Involvement in stabilization missions in crisis areas has also been used to pressure donors. Faced with the donors’ menace to reduce aid because of the many violations in the field of human rights, the Kigali government threatens to withdraw its troops from multilateral missions. Strengthening ties with Western partners will likely worsen this trend. Rwanda’s involvement in the DRC is another primary concern. The Congolese government and various international organizations accuse Kigali of backing the March 23 Movement (M23). M23 is an armed group, which operates along the Rwanda-DRC eastern border. Rwanda’s support is seen as a destabilizing factor and is likely to worsen the situation around the city of Goma. Rwanda’s links to the M23 have embarrassed France and other EU member states. Until last year, Paris’ position was ambiguous. Often, the issue was treated as an afterthought, with cautious invitations to avoid interfering in the DRC’s internal affairs. Over the past 12 months, however, French attitude has changed. Paris has formally asked Kigali to stop supporting the M23 and to withdraw all Rwandan fighters from the Congolese territory. Developments on the ground triggered the change in French attitudes. After the withdrawal of the EAC troops (December 2023), the level of violence in the clashes around Goma escalated. This trend is likely to create a cycle of widespread violence throughout the country as IDPs increase and, more importantly, complicate the eventual start of negotiations. However, France has never openly condemned Rwanda for the sake of their strategic partnership. A heightened interest in maintaining good relations with Kigali is behind the weak French stance.
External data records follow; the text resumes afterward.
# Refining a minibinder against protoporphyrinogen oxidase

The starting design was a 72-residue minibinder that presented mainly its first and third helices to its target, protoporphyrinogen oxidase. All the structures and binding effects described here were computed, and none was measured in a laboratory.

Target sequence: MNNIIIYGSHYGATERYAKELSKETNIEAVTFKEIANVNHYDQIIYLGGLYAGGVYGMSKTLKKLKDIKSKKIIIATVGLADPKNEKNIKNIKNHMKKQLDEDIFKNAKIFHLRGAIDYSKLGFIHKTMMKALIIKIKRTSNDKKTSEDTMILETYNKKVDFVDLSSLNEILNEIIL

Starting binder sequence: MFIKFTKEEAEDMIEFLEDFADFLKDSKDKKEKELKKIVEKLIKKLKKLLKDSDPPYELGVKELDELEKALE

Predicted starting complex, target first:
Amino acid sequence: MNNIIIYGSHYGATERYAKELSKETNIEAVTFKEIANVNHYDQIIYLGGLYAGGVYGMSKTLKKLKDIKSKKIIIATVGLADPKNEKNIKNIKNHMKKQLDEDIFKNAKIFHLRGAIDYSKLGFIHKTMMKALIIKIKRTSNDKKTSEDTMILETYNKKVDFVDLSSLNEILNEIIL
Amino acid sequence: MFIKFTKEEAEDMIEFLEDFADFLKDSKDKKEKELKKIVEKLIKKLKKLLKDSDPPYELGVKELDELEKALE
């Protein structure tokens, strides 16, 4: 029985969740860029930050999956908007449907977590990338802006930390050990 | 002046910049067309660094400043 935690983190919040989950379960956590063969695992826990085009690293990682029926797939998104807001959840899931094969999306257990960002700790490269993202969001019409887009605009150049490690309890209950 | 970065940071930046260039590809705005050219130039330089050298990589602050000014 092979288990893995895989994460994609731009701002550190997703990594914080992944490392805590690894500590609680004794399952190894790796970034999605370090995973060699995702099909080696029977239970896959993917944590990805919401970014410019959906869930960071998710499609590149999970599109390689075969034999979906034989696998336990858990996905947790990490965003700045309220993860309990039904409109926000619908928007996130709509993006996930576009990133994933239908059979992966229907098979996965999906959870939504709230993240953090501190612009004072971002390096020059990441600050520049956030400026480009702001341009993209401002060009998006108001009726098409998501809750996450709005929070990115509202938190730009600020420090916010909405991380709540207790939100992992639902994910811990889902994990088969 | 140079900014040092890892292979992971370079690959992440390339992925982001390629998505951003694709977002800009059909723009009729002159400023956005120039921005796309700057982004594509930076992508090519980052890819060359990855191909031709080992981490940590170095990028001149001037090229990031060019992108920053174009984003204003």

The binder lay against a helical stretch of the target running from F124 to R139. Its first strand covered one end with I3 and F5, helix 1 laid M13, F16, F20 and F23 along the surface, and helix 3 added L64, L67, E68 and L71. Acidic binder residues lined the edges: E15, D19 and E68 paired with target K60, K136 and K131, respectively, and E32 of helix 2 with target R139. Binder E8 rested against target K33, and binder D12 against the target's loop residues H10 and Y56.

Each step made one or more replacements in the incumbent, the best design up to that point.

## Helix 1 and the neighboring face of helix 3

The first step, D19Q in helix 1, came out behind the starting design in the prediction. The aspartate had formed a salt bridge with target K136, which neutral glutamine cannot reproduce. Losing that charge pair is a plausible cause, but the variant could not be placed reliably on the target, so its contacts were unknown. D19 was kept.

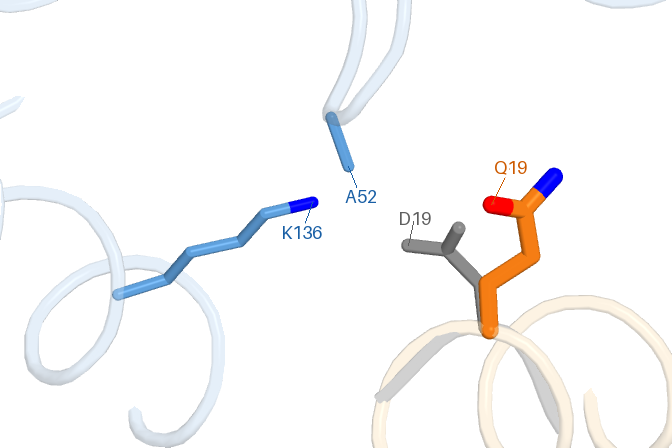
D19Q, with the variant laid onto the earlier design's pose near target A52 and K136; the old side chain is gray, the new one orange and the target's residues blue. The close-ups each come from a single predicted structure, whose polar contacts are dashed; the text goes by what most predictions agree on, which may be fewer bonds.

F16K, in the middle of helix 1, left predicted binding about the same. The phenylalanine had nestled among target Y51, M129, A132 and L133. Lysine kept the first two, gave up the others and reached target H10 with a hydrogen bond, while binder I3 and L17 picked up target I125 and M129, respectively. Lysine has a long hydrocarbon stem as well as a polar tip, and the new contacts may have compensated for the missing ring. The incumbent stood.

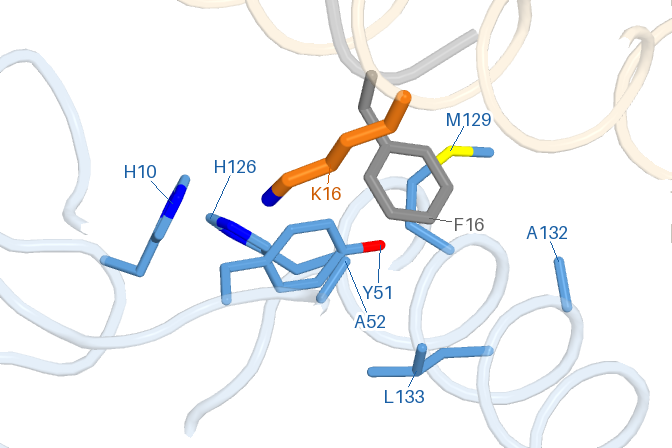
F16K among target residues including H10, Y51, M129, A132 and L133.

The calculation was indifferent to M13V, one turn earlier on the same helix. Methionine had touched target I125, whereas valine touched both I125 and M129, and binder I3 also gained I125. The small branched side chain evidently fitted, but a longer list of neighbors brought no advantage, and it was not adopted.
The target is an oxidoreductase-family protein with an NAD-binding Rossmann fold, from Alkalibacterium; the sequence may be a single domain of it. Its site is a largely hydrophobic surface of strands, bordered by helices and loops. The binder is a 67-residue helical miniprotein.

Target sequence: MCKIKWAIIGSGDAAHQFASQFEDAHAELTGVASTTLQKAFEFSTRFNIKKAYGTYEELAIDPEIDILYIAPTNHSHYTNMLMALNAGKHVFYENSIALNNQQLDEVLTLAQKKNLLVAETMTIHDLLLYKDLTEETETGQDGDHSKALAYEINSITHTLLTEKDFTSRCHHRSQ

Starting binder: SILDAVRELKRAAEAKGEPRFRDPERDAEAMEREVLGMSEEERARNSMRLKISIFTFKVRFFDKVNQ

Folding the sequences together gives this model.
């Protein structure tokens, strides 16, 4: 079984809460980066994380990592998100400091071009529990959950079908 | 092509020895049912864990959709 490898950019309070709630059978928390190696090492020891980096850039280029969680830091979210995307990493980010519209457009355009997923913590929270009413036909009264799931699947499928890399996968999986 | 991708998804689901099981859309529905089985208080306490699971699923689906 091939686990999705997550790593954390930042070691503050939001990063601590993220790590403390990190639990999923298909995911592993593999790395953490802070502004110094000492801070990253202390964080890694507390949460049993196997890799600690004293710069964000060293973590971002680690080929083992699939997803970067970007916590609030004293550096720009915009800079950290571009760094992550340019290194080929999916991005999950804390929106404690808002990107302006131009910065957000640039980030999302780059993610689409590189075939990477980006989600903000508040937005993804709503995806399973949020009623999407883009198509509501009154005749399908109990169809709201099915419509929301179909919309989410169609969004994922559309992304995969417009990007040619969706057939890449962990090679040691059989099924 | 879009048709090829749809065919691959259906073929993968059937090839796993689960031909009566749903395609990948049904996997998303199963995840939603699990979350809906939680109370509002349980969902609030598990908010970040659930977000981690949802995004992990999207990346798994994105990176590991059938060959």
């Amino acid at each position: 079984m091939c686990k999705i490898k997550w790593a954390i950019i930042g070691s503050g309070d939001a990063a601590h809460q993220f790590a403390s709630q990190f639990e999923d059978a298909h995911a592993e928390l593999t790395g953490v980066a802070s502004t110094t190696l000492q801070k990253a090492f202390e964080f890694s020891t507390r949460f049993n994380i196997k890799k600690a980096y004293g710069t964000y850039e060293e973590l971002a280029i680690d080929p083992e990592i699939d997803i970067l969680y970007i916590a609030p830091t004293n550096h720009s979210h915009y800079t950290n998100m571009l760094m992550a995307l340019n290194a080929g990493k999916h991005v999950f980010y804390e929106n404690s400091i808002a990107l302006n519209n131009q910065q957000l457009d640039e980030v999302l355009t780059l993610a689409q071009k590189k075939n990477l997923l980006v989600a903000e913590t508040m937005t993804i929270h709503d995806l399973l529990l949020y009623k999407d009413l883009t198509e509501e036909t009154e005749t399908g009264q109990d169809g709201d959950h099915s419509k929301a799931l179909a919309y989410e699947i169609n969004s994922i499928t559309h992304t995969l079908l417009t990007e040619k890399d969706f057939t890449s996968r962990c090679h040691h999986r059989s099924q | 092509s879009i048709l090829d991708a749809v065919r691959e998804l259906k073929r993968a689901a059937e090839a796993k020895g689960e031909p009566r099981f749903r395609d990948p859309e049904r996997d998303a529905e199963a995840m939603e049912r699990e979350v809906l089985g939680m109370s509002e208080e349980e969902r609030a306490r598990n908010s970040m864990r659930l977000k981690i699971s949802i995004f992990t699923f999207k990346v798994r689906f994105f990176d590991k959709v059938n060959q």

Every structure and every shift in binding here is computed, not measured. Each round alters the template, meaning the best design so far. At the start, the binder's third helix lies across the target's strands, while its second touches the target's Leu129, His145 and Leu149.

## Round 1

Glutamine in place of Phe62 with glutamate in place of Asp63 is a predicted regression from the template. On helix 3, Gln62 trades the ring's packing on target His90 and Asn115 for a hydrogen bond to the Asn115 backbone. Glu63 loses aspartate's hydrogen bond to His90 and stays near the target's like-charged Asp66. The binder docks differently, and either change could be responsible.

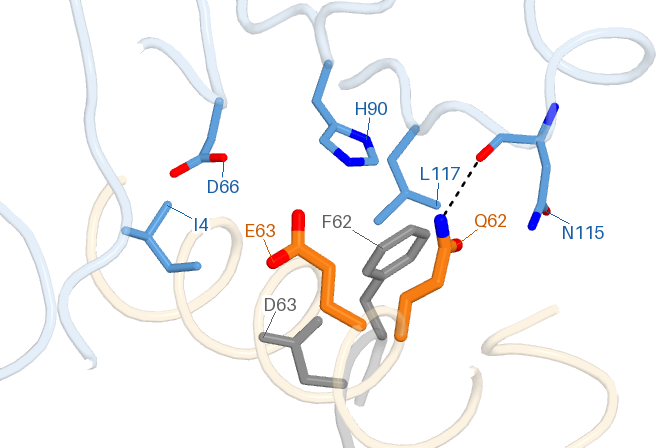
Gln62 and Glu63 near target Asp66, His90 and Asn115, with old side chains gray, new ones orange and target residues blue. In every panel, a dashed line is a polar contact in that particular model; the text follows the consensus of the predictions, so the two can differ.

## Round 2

The Franco-Rwandan case is emblematic of some global trends. Above all, it highlights the contradictions of the Western approach to the rest of the world. One factor contributing to the weakening of the Liberal International Order (LIO) is the decline of liberal values and principles in the behavior of the states that purport to promote them globally. Indeed, maintaining and advancing national interests often conflicts with promoting and upholding liberal democratic principles. Therefore, cases such as the Franco-Rwandan partnership pose a dilemma for Western players: to what extent is it acceptable for democratic states to sacrifice some basic principles in the name of strategic interests? On the answers that Western actors give to this question will depend much of the future of relations with African countries and of the international order itself.